Dataset items:
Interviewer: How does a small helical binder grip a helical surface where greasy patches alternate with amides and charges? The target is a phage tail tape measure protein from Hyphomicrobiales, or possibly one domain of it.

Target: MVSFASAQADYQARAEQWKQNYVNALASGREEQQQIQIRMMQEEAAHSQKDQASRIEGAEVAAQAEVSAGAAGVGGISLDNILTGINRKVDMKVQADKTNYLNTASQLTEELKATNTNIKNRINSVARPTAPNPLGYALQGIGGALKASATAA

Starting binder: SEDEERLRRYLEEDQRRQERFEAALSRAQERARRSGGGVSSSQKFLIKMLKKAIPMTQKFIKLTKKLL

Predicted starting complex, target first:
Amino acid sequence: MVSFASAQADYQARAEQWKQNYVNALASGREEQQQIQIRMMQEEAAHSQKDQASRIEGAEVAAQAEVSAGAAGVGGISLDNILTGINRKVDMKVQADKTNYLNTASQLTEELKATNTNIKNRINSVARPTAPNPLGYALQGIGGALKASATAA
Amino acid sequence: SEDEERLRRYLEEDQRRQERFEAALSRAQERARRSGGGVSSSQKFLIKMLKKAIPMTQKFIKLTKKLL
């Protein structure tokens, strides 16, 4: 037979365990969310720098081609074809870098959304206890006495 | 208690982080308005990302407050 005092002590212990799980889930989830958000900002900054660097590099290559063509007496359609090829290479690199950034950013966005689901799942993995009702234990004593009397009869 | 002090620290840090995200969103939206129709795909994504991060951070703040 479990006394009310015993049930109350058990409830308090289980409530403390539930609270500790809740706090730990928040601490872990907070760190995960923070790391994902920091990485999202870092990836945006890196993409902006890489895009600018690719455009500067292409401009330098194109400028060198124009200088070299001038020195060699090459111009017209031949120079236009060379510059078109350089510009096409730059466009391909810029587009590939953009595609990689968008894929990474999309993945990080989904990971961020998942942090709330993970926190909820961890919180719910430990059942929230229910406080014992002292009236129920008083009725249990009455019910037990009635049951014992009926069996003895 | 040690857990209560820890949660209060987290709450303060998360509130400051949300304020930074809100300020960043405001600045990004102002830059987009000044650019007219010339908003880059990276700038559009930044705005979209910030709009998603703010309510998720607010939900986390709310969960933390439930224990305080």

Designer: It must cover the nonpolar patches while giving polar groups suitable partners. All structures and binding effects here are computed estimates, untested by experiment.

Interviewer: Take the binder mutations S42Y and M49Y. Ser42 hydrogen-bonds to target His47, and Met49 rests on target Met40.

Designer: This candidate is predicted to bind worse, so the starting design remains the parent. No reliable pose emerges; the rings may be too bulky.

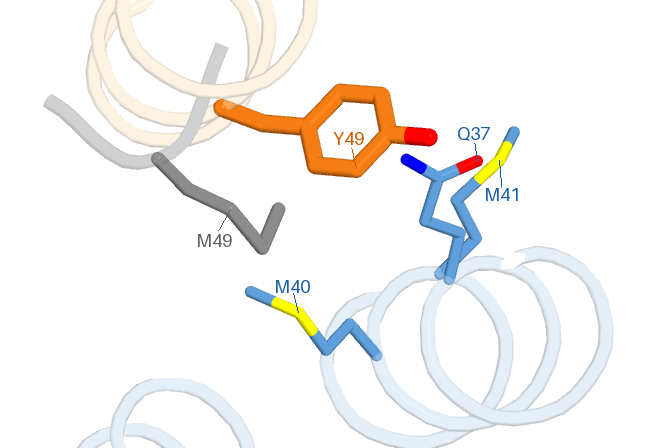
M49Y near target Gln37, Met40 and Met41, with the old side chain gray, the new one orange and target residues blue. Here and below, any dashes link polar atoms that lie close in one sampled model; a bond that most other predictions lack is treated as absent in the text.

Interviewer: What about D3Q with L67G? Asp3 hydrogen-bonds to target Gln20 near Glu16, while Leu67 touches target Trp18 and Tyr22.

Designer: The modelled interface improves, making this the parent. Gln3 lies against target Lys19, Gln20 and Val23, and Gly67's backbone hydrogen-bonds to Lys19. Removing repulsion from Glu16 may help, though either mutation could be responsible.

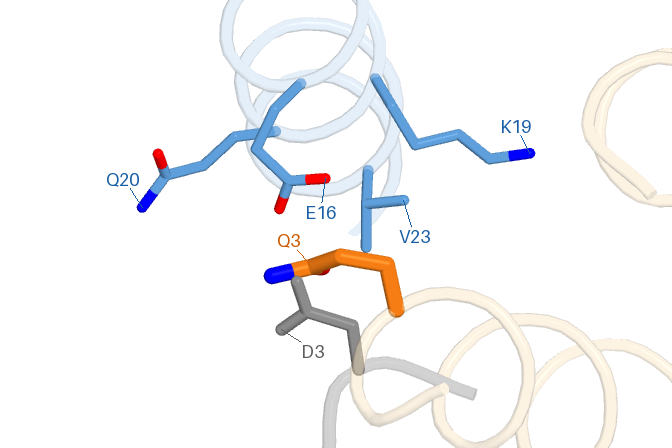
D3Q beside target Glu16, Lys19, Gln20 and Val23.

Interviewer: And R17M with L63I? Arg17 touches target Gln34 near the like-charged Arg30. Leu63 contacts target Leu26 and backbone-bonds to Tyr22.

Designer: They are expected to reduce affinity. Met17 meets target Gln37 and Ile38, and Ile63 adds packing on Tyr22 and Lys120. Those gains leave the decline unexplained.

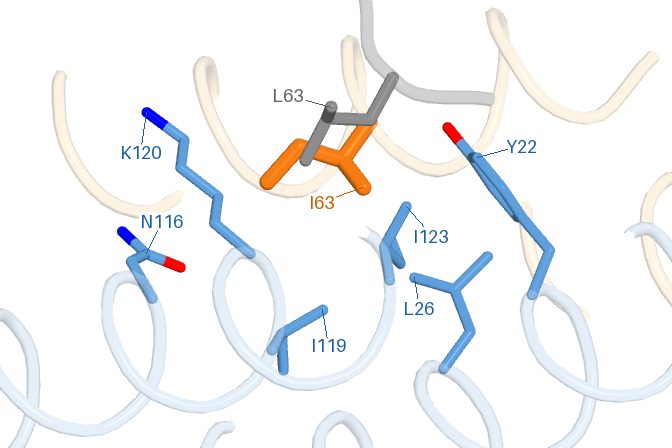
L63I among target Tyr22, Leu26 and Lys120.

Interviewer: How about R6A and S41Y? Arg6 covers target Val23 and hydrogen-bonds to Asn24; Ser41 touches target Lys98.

- [Exercise aim] For each line above that includes "from", copy the line.

- [Output for this task]
Interviewer: How does a small helical binder grip a helical surface where greasy patches alternate with amides and charges? The target is a phage tail tape measure protein from Hyphomicrobiales, or possibly one domain of it.
Designer: The modelled interface improves, making this the parent. Gln3 lies against target Lys19, Gln20 and Val23, and Gly67's backbone hydrogen-bonds to Lys19. Removing repulsion from Glu16 may help, though either mutation could be responsible.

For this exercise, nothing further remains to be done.